EMBR-33. YAP1 FUNCTION IN SHH MEDULLOBLASTOMA PROGRESSION AND IMMUNE EVASION

Our incomplete understanding of the key players in Medulloblastoma (MB) development and progression, and their roles in modulating highly Immune desert-like microenvironment in MBs present major hurdles in successfully applying existing therapies and developing new therapies for MBs. Here, we demonstrate that Yap1 acts as a critical modulator of SHH MB (fSmoM2; GFAPcre (SG) and Ptch;p53 SHH-MB mouse models) progression and immune evasion. Yap1 genetic deletion in SG mice significantly extends survival and normalizes brain development by increasing neuronal differentiation. Both bulk and single-cell RNA sequencing analyses show that Yap1 deleted tumors contain cells with more differentiated molecular signatures similar to late CGNPs and differentiating neurons, and less stem-like cells, compared to SG tumors. Additionally, integrated analyses of ChiPseq, RNAseq, and scRNAq data suggest that Yap1 directly binds to the Super enhancer region containing Sox2 and promotes Sox2 expression in SHH MB cells. We postulate that Yap1 expression is maintained or re-activated in SHH MB cells to generate long-term self-renewing tumor cells. Consistently, Yap1-deleted SHH MB or Verteporfin (a small molecule inhibitor of Yap1) -treated Ptch;p53 MB cells lose self-renewal ability in vitro. Furthermore, we hypothesize that a molecular mechanism underlying this stemness promoting function is mediated through Sox2 expression.

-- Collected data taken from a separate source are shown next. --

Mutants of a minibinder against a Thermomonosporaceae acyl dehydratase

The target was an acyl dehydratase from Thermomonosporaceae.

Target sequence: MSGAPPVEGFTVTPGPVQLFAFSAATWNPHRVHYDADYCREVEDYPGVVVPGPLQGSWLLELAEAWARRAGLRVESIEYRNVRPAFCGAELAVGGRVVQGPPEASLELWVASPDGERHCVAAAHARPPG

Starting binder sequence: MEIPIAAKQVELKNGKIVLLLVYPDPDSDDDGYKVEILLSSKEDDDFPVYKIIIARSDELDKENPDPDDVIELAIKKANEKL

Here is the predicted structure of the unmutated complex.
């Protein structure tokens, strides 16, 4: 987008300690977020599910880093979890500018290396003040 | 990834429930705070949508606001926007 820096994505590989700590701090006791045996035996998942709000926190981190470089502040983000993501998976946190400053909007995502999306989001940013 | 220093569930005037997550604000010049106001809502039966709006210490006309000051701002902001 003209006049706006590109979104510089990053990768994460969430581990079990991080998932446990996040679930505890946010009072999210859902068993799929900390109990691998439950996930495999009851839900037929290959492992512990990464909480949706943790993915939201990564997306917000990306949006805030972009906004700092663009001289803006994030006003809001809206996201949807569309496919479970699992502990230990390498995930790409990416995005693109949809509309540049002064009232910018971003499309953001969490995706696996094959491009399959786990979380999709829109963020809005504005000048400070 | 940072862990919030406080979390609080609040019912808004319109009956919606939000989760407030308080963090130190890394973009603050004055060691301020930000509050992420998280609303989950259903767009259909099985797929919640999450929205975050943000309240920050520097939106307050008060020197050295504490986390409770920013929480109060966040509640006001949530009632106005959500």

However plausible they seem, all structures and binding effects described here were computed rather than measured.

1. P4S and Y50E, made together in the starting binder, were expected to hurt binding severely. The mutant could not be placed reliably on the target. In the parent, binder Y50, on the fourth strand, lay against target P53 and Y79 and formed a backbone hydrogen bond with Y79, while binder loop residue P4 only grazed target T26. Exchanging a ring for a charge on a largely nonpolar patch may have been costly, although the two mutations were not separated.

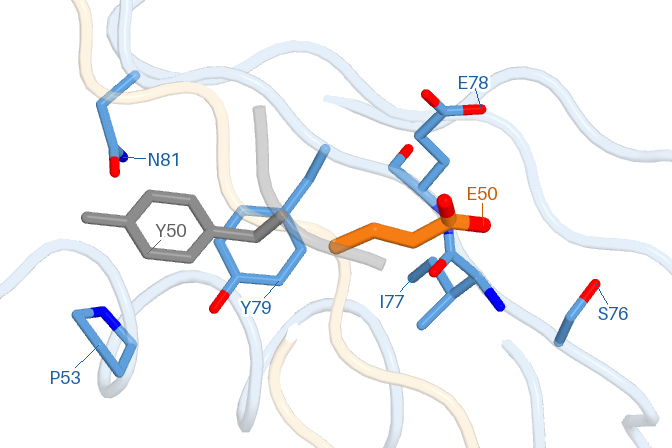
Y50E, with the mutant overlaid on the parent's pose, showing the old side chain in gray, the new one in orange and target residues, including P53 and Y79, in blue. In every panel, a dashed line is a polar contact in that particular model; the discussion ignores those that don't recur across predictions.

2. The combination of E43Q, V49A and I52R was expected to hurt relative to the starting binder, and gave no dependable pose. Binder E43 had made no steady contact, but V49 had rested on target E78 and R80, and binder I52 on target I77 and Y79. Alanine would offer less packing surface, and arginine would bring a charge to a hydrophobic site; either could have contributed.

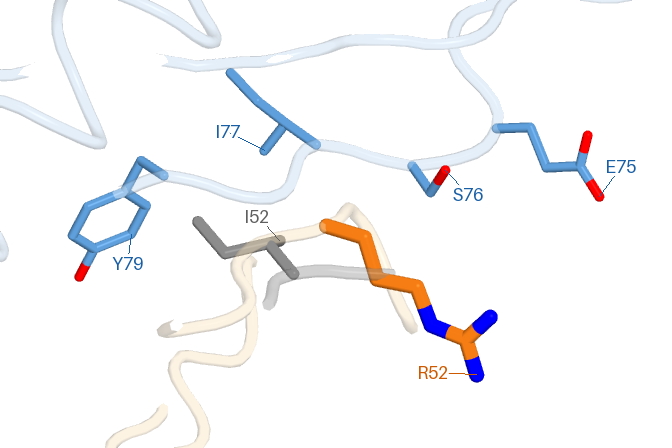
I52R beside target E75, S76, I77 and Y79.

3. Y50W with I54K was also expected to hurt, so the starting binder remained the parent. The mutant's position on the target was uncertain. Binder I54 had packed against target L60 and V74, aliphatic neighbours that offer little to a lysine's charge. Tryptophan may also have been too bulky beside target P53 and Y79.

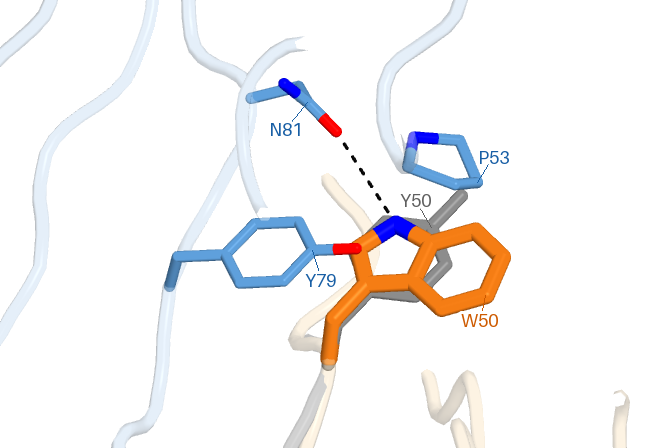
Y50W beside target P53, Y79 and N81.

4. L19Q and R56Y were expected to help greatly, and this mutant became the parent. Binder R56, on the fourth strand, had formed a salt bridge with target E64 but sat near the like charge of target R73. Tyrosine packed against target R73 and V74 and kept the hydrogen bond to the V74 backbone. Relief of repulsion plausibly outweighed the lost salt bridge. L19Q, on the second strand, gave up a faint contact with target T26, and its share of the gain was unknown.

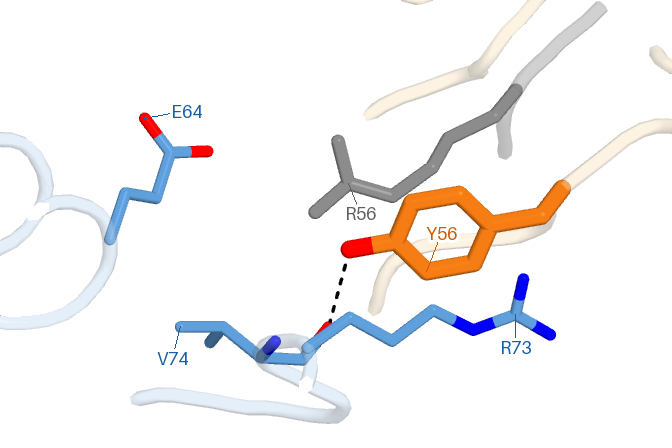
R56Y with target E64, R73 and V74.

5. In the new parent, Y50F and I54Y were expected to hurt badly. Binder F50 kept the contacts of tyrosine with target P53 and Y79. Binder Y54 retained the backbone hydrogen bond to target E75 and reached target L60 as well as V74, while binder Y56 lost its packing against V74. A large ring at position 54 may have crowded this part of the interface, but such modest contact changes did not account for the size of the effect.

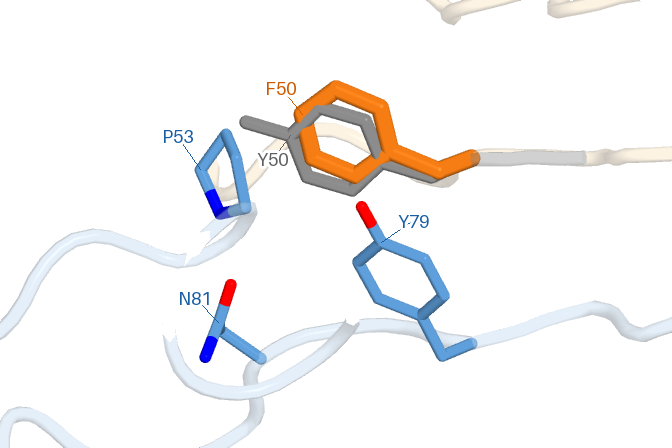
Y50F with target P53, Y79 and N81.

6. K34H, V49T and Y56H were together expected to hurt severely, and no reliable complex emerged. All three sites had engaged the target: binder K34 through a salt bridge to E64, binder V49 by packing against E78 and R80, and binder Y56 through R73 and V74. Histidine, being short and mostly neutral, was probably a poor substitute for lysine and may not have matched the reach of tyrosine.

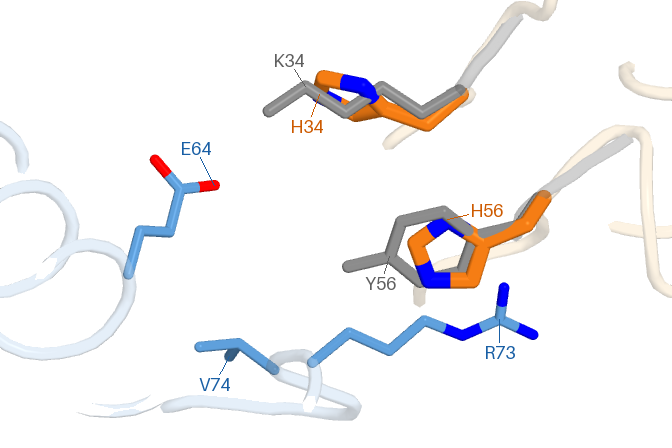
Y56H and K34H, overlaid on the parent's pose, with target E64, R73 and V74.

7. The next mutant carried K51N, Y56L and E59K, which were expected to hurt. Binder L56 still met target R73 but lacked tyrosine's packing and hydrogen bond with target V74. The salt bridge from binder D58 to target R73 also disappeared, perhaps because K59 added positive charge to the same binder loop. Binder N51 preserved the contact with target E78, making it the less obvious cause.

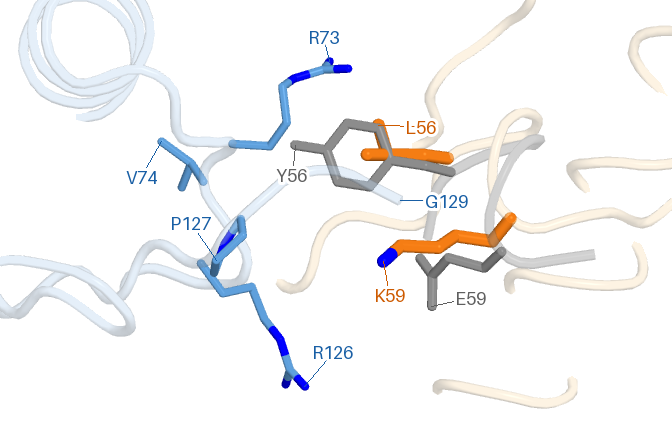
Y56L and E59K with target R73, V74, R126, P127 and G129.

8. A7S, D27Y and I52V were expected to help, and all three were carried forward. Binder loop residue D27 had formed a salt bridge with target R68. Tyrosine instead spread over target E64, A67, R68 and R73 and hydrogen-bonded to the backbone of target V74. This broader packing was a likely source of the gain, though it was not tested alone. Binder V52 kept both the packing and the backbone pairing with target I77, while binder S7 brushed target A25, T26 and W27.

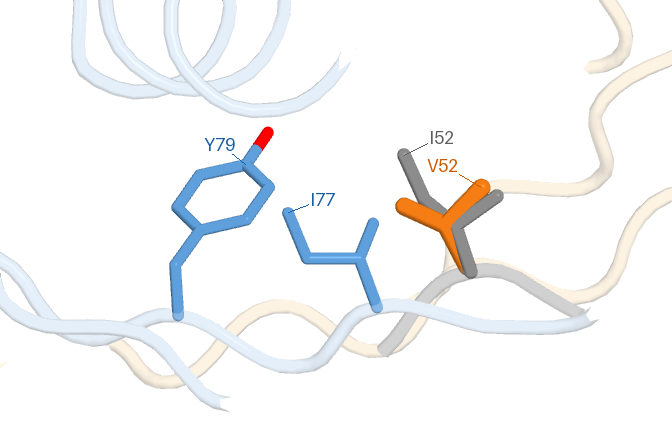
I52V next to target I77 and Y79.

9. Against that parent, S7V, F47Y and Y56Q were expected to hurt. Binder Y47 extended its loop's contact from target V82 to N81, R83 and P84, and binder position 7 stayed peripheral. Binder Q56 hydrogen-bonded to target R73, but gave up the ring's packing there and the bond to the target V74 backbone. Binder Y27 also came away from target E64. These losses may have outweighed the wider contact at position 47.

Intriguingly, Yap1 deletion in SG MBs is accompanied by a significant change in the immune microenvironment, when compared to age-matched SG MBs. There is a significant increase in the number of bone marrow-derived immune cells (including cytotoxic T-cells, neutrophils, and macrophages). RNAseq analysis of rescued tumors shows marked enrichment of interferon-gamma response genes and pro-inflammatory cytokines. This study highlights Yap1 as a crucial mediator of MB progression and a molecular regulator of inflammatory immune cell infiltration into SHH MBs. Consequently, our work paves the way for improving immunotherapy treatments in brain malignancies.